-- Exercise input --
>>
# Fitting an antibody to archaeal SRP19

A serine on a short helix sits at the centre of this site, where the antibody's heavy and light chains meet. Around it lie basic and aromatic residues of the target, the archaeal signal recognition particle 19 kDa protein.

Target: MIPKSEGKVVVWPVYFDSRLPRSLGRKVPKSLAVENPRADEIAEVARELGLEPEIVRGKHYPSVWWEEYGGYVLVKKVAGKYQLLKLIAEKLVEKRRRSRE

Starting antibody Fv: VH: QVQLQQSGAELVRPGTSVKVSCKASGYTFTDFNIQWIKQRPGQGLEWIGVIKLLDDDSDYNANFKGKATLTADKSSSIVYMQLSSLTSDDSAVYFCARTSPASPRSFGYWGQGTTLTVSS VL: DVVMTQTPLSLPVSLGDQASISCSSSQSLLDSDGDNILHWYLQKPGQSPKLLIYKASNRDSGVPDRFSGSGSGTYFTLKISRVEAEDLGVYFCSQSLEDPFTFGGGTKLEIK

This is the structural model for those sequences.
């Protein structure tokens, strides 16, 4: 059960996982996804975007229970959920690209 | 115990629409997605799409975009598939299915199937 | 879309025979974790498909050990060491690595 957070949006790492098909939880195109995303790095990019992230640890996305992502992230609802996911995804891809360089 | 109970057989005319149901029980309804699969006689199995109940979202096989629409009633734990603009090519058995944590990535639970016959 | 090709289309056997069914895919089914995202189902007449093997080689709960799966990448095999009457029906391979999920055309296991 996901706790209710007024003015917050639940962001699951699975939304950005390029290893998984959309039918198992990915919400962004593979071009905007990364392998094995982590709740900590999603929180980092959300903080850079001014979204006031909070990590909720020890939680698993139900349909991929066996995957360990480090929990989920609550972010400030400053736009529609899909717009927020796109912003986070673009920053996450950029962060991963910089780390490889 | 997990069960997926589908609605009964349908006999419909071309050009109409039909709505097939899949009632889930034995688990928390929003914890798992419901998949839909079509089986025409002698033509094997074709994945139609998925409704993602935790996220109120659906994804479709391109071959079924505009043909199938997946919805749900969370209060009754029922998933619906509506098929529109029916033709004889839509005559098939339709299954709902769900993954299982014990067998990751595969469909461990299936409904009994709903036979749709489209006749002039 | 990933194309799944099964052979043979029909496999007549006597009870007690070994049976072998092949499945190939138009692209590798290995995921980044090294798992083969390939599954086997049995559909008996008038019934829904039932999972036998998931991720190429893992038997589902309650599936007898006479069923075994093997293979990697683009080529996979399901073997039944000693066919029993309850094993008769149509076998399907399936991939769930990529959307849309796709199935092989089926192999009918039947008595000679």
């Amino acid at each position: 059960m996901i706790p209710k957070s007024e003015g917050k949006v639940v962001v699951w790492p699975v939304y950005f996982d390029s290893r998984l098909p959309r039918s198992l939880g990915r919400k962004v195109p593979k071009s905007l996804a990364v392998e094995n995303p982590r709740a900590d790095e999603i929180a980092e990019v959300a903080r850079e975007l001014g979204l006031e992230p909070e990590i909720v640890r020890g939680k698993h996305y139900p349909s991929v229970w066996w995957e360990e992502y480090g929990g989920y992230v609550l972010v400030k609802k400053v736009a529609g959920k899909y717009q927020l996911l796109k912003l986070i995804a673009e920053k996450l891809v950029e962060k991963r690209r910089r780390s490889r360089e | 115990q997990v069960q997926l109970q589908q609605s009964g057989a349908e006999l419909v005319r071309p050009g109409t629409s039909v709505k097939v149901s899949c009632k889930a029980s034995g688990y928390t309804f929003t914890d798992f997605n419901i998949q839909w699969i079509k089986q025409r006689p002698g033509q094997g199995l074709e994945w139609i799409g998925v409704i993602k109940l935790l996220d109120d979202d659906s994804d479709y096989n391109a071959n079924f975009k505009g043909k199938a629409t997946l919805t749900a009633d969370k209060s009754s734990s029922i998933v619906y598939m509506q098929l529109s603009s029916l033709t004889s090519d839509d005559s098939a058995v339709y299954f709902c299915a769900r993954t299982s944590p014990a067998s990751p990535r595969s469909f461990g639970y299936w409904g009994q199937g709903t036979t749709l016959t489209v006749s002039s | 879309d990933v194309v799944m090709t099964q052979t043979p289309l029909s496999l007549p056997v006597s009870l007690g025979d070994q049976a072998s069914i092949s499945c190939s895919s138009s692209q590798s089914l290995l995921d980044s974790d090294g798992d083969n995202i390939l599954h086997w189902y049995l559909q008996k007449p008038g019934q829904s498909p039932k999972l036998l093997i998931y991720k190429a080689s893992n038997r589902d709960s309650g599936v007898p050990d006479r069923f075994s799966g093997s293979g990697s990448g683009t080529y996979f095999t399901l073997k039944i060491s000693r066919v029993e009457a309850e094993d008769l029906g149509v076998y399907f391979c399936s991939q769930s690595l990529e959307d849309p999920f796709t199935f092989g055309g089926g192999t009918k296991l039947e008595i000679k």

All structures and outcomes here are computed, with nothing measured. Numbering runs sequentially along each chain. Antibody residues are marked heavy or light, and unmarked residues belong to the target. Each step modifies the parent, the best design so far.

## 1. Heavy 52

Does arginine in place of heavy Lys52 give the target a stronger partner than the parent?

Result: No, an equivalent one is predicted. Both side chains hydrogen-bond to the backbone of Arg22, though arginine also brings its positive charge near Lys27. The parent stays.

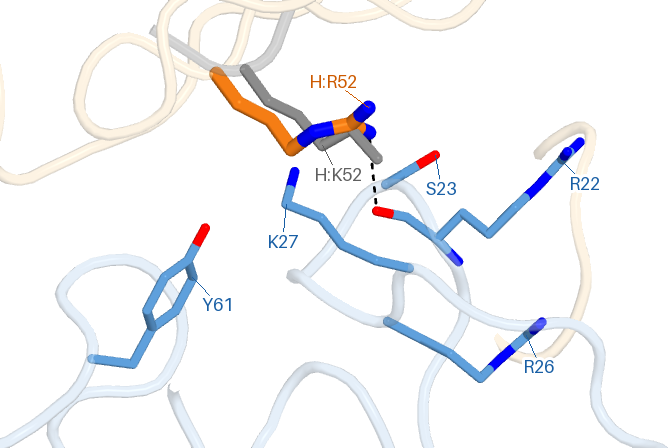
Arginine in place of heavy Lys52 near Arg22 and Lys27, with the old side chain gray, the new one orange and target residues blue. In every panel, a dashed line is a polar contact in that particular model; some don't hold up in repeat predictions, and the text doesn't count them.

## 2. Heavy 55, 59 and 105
<<
>>
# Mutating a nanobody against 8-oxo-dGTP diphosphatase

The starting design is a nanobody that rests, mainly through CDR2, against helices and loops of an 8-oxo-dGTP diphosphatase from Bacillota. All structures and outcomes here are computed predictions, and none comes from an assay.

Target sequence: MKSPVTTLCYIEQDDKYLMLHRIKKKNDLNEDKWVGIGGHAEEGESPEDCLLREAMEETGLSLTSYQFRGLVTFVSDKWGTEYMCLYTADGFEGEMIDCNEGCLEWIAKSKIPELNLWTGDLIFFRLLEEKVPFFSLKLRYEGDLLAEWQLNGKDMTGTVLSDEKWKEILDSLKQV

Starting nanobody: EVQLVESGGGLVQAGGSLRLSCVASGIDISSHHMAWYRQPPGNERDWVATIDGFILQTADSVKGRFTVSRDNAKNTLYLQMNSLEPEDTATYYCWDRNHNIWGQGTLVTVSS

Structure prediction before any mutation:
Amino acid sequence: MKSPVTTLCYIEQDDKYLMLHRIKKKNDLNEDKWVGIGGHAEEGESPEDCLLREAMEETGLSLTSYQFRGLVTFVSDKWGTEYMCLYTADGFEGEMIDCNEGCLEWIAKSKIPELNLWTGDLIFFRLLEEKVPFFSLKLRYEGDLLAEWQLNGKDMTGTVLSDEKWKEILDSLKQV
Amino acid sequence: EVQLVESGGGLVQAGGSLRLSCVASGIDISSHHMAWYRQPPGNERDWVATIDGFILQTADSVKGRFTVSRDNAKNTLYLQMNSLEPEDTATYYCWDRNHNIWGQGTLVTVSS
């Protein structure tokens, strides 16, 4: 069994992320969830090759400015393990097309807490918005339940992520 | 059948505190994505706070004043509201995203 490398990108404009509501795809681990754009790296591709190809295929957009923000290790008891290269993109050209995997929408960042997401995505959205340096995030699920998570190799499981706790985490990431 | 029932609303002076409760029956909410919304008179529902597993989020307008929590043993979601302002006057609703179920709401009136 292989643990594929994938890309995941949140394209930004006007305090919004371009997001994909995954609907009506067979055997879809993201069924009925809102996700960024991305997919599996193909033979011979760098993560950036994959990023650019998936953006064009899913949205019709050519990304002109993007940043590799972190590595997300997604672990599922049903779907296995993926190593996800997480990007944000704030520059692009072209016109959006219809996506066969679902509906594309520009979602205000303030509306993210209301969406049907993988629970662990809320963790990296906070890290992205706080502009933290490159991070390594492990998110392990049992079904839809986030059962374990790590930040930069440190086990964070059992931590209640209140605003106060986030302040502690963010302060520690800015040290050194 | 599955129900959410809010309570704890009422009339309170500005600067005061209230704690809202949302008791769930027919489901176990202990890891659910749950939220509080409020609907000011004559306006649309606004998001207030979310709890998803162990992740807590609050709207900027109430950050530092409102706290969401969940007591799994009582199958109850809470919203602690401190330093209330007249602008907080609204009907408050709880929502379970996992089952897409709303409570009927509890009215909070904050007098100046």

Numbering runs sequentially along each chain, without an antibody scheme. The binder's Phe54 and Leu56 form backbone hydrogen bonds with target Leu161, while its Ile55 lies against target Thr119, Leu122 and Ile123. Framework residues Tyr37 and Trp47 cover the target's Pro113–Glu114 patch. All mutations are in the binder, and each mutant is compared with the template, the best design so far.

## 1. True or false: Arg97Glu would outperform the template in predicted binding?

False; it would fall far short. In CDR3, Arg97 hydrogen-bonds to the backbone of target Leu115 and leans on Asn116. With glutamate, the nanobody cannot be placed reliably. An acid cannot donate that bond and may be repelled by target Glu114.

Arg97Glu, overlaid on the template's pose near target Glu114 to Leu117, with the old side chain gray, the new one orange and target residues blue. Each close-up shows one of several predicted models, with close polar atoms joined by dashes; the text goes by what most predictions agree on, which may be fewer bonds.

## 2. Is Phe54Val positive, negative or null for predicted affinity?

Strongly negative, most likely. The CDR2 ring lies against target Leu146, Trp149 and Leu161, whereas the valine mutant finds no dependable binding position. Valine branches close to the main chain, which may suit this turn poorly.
<<
-- What you will do --
Everything from the line with "All structures and outcomes here are computed, with" down to the line with "## 2. Heavy 55, 59 and 105" in the data above should be copied exactly, with both end lines kept and the pictures left out.

-- Result --
All structures and outcomes here are computed, with nothing measured. Numbering runs sequentially along each chain. Antibody residues are marked heavy or light, and unmarked residues belong to the target. Each step modifies the parent, the best design so far.

## 1. Heavy 52

Does arginine in place of heavy Lys52 give the target a stronger partner than the parent?

Result: No, an equivalent one is predicted. Both side chains hydrogen-bond to the backbone of Arg22, though arginine also brings its positive charge near Lys27. The parent stays.

Arginine in place of heavy Lys52 near Arg22 and Lys27, with the old side chain gray, the new one orange and target residues blue. In every panel, a dashed line is a polar contact in that particular model; some don't hold up in repeat predictions, and the text doesn't count them.

## 2. Heavy 55, 59 and 105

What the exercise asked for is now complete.